In which lines of the data does the string "methionine" appear? Copy every one.

* _Extracted records_:
◆ ◆ ◆ ◆

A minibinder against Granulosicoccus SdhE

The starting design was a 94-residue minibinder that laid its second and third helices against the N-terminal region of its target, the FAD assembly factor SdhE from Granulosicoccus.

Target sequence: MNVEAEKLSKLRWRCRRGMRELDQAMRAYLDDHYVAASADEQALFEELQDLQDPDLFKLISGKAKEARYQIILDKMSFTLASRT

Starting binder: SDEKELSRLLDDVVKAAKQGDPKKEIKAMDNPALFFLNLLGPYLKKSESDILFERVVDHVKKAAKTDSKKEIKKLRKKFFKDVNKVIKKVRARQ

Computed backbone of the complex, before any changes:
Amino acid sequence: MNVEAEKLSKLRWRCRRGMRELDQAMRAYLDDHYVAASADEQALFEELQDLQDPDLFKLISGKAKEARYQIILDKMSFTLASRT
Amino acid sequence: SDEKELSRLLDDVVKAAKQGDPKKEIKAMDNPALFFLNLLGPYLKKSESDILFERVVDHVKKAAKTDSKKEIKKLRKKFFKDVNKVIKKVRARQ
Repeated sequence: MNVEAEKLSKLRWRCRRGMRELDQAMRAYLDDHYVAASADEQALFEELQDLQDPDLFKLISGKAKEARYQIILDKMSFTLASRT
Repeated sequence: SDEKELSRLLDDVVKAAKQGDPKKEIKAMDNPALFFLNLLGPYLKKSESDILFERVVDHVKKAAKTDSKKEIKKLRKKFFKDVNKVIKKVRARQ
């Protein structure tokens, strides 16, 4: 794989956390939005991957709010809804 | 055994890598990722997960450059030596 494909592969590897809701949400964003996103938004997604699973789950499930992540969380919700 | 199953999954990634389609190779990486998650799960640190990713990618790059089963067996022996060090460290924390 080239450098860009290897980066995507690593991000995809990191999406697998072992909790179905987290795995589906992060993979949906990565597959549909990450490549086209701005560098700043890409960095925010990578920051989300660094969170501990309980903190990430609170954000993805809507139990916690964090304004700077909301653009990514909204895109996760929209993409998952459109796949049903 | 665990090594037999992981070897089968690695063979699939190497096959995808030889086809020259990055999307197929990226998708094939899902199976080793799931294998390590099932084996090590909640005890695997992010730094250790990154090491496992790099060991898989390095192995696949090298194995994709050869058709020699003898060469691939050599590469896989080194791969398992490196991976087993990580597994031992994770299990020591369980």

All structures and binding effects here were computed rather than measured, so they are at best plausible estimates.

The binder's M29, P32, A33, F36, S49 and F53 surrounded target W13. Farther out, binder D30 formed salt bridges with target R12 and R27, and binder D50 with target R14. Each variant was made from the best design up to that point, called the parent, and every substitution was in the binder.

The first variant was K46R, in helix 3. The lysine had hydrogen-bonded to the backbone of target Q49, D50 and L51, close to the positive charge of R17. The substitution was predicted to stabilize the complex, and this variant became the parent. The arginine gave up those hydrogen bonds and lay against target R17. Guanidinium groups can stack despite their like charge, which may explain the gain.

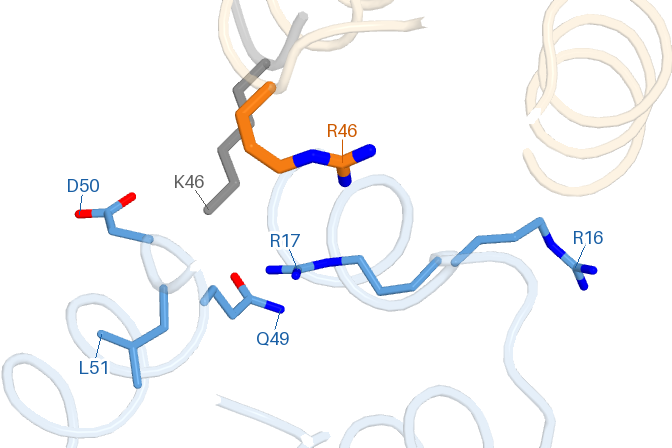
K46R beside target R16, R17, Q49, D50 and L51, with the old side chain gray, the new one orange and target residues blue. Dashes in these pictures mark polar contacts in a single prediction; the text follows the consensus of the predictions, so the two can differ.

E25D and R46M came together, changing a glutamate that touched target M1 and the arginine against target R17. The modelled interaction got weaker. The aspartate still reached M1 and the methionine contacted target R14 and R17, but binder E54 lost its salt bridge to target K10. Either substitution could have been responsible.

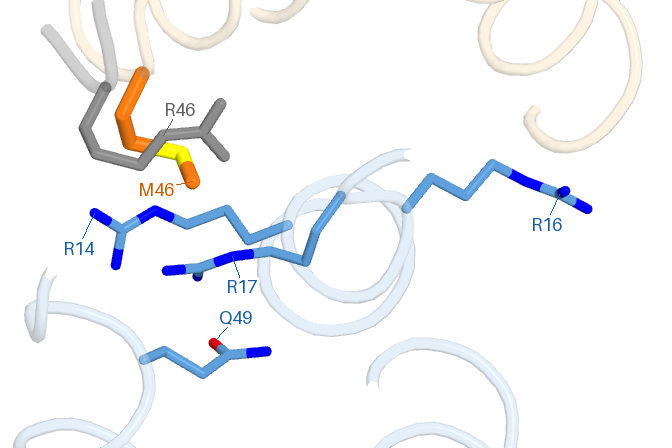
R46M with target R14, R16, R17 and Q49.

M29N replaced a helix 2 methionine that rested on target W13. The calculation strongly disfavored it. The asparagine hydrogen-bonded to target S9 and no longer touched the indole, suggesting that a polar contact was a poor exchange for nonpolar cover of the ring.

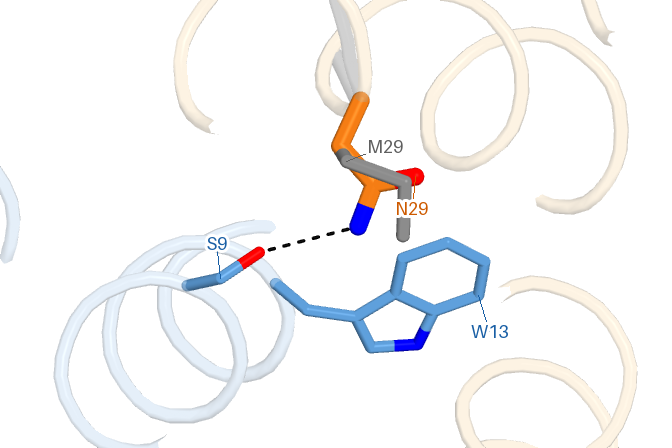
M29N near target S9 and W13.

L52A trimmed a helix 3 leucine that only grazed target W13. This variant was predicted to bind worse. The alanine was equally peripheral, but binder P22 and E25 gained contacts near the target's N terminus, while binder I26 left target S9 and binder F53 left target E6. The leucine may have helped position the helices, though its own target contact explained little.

◆ ◆ ◆ ◆

* _Result of this exercise_:
E25D and R46M came together, changing a glutamate that touched target M1 and the arginine against target R17. The modelled interaction got weaker. The aspartate still reached M1 and the methionine contacted target R14 and R17, but binder E54 lost its salt bridge to target K10. Either substitution could have been responsible.
M29N replaced a helix 2 methionine that rested on target W13. The calculation strongly disfavored it. The asparagine hydrogen-bonded to target S9 and no longer touched the indole, suggesting that a polar contact was a poor exchange for nonpolar cover of the ring.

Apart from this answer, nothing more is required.